A Lake County judge has refused to reduce the bond for a retired Chicago police officer accused of threatening officials investigating the death of Fox Lake police Lt. Charles Joseph Gliniewicz.

Joseph A. Battaglia, 54, of the 5600 block of West 103rd Street, Oak Lawn, remains held in Lake County jail on $100,000 bail while facing two felony counts of disorderly conduct.

If found guilty, he could be sentenced from one to three years in prison, officials said Tuesday. He could also receive probation.

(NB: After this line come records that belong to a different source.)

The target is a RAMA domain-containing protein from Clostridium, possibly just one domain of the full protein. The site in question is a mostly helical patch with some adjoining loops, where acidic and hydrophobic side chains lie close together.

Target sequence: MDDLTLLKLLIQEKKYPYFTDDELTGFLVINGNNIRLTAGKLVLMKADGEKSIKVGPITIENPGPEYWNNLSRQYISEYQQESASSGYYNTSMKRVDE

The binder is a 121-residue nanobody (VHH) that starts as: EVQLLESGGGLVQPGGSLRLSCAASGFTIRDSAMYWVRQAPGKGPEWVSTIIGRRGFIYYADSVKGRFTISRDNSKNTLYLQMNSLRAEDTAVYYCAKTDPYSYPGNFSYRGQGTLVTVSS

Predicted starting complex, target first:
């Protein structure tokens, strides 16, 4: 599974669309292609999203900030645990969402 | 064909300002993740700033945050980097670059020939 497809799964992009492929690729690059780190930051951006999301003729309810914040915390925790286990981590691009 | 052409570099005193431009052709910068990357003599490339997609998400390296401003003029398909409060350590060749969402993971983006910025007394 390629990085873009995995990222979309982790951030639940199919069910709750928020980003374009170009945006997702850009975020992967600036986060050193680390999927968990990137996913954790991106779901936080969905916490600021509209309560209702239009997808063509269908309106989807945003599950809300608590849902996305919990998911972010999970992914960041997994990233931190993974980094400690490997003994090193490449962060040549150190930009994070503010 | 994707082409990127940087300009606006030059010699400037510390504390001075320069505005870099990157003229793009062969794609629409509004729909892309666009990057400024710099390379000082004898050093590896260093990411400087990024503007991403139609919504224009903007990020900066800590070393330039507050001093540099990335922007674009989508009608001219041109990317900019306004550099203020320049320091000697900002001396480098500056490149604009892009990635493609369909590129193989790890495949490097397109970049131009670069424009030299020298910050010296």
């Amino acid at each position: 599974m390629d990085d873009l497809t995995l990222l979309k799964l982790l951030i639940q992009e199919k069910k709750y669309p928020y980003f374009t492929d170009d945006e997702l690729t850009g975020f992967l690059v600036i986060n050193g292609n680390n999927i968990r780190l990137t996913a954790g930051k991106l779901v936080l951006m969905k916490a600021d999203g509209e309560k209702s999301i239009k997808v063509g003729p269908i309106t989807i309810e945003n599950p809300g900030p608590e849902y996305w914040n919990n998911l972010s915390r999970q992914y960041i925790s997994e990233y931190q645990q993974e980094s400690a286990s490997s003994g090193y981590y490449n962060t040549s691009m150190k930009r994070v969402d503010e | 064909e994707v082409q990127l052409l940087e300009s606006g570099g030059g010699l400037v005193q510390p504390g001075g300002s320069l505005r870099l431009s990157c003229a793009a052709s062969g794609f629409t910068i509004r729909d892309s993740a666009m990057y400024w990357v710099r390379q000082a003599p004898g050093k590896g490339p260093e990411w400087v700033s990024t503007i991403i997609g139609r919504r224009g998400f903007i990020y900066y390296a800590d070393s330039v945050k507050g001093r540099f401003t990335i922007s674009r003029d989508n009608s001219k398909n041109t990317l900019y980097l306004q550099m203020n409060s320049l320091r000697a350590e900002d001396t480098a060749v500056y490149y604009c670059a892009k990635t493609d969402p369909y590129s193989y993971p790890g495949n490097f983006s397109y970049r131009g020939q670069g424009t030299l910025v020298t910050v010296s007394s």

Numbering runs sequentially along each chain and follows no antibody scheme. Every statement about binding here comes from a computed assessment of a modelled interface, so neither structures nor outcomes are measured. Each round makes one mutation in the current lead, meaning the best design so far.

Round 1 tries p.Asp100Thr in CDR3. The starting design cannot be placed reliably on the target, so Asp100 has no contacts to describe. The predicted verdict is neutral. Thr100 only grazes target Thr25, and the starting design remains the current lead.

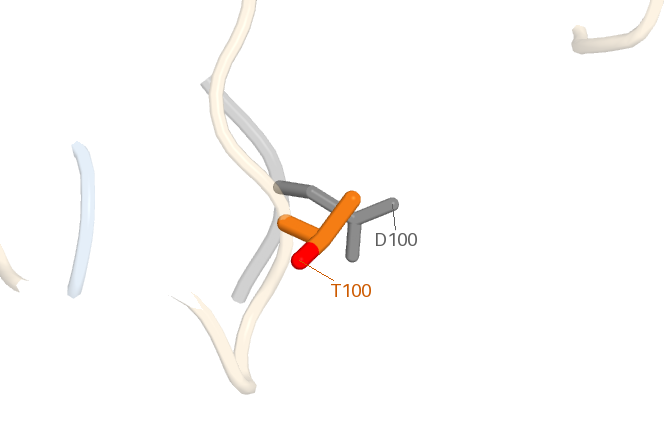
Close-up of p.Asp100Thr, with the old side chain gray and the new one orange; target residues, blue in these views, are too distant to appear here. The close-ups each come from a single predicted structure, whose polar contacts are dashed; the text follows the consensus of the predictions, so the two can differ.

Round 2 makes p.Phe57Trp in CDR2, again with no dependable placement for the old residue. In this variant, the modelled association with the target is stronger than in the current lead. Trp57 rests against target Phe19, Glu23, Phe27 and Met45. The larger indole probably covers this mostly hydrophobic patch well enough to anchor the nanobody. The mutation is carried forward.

Defense attorney Myron Goldstin told Judge Christen Bishop that Battaglia has surrendered his firearm owners identification card and a handgun to police. Bishop also ordered that Battaglia may not consume alcohol or drugs should he be able to post bail, and would have a curfew if released.

In arguing for a lower bond Tuesday, Goldstin said his client has no previous criminal record and served the Chicago Police Department for 25 years.

"It was stupid. It was wrong. He is not the type of person to threaten anyone," Goldstin said of the alleged threats. "He is not a risk to harm anyone."

Battaglia is accused of calling the Lake County coroner's office about 2 p.m. Friday after blocking his phone number to prevent his identity from being seen, authorities said.

He told the person who answered the phone he was a "retired police officer" and threatened to harm all of the members of the Lake County Major Crime Task Force, other investigators, Lake County Coroner Thomas Rudd, and coroner's office employees, unless Gliniewicz's death was declared a suicide, authorities say.

Battaglia was arrested at his home Saturday, officials said.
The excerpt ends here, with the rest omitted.